Patchogue parent Kerrin Quenstedt agreed.

“I’m a mom, a nurse, and I work in our schools,” she said. “Masks are not harmful to our children. I know this because I am in our schools. “

Patchogue Tremont Elementary School parent Sara Ricci disagreed. She said that the most important aspect of a child’s growth is not only the academic aspect, but also the social one, most of which she said is done through facial expressions.

“If we deprive our children of seeing other smiling children, we could be doing irreparable, unknown future harm. Not only smiling children, but sad children and mad children. Seeing a sad friend teaches our children empathy,” she added, also noting her son, diagnosed with autism, already has trouble with social cues without masks. “A vast majority of our learning social interactions is done through facial expressions and depriving them of that is one of the most dehumanizing things we could possibly do to our sweet and loving children.”

Loraine Perritti DiBella, parent of two boys in Medford Avenue Elementary and an EMT, is also not a fan of masks.

“I wear them when I am on calls or walking into a hospital. I don’t feel it’s needed for my kids to wear them in school; it’s already hot enough in school,” she said. “Plus, wearing the mask isn’t going to stop it; when we think about it, their hands are still touching things which eventually make their way to their mouth. I am praying that masks will not be mandatory when they return.”

Another Patchogue parent, Megan Kelly McGourty, who is also a teacher in the district, said she feels the decision should be a choice. However, others noted the only way they would feel comfortable returning their children to school would be masked.

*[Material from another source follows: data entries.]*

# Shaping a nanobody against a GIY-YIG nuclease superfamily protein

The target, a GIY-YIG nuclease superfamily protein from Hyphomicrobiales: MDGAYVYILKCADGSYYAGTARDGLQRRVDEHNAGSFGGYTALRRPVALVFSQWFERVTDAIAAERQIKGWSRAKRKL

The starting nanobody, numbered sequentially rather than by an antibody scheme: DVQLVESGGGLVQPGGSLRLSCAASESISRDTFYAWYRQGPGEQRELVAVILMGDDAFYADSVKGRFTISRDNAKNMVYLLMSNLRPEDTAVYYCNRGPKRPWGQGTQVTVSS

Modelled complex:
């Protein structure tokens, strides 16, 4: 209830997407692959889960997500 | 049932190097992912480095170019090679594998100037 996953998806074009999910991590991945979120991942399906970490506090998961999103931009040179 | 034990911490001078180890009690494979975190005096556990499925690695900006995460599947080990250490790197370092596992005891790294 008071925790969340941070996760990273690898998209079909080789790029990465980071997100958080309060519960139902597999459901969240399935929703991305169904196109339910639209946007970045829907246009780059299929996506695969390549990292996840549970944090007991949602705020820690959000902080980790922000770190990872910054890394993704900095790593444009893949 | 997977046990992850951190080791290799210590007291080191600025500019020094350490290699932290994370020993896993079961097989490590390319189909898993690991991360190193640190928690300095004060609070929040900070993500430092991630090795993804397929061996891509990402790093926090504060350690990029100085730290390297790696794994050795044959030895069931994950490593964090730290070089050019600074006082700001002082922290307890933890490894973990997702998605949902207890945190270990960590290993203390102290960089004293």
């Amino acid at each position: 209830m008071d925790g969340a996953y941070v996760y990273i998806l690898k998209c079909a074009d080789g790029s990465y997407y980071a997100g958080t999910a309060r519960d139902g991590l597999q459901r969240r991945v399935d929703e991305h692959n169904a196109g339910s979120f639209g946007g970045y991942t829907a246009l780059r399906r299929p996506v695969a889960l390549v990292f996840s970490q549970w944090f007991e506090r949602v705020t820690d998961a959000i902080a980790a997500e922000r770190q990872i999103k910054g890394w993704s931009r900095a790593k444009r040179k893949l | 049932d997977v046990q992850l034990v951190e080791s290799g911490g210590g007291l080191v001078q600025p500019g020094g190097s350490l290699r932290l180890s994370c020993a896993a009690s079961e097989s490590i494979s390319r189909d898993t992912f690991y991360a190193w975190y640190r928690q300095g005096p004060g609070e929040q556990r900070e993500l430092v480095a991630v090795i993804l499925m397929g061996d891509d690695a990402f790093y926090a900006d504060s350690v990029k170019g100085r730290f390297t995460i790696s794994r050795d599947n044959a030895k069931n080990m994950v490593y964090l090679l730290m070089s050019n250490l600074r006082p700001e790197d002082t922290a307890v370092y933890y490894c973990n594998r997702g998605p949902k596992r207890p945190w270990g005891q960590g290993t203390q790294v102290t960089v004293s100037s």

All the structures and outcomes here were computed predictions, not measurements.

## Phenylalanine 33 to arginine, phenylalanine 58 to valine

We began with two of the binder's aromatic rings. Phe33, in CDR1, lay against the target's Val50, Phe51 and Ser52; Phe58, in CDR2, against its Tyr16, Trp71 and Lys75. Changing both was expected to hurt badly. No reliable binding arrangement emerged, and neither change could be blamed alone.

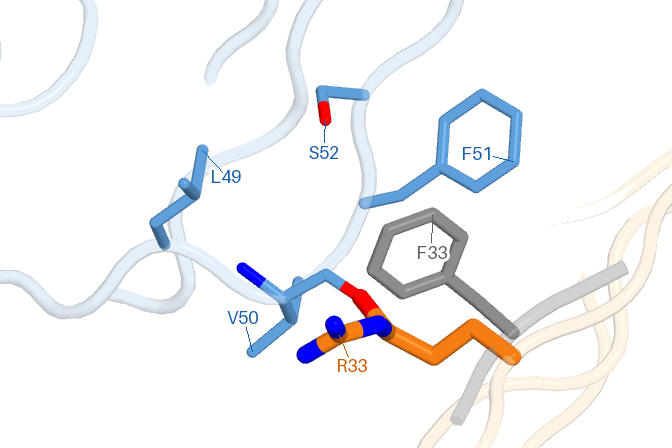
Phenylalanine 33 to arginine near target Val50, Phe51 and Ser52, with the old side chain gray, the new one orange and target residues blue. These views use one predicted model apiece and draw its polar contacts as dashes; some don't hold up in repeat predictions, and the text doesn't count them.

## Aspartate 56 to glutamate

Bay Elementary parent Donna Johnson Enzmann said she is concerned that masks won’t be mandated.

“I’m concerned that masks won’t be mandated and the Delta variant will run rampant through the elementary schools, putting my children at risk,” she said. “We know children are getting this variant easier and even getting sicker. It would be absolutely negligent not to enforce masks while this surge is happening. And it would be a waste of time and energy that parents and schools put into keeping the schools safe last year.”

“I support my kids wearing masks and will have them wear masks this year,” another Patchogue parent, Michelle DeGroat, said. “If there is a no-mask policy, I might consider remote learning, if it’s an option.”

Others were okay with either option. Medford Elementary parent Marie LeFemina Kropp said she will be sending her children to school, either way.

“I’m hoping that they won’t have to wear masks, but it isn’t stopping me from sending her to public school,” she said. “In my opinion, this will not be forever, just a hurdle that we have to get over. Things could be worse!”

Bellport parent and wife to an ER nurse, Monique Armann, said her entire family is vaccinated including her daughter, who is a senior, and another daughter who graduated in 2020, one of the first classes to deal with the pandemic, as well as her son, who is in the school system with Down syndrome and who was taught to wear a mask.

“I don’t understand why we can’t just continue to do masks a little bit longer to not only help slow the spread for our children, who are at this point one of the most vulnerable populations since not all of them can get the vaccine or will get the vaccine, and so that we can also make sure our hospitals do not get overrun and that we take care of our frontline health care workers the way that they took care of us,” she said, explaining why mask-wearing is part of CDC guidelines.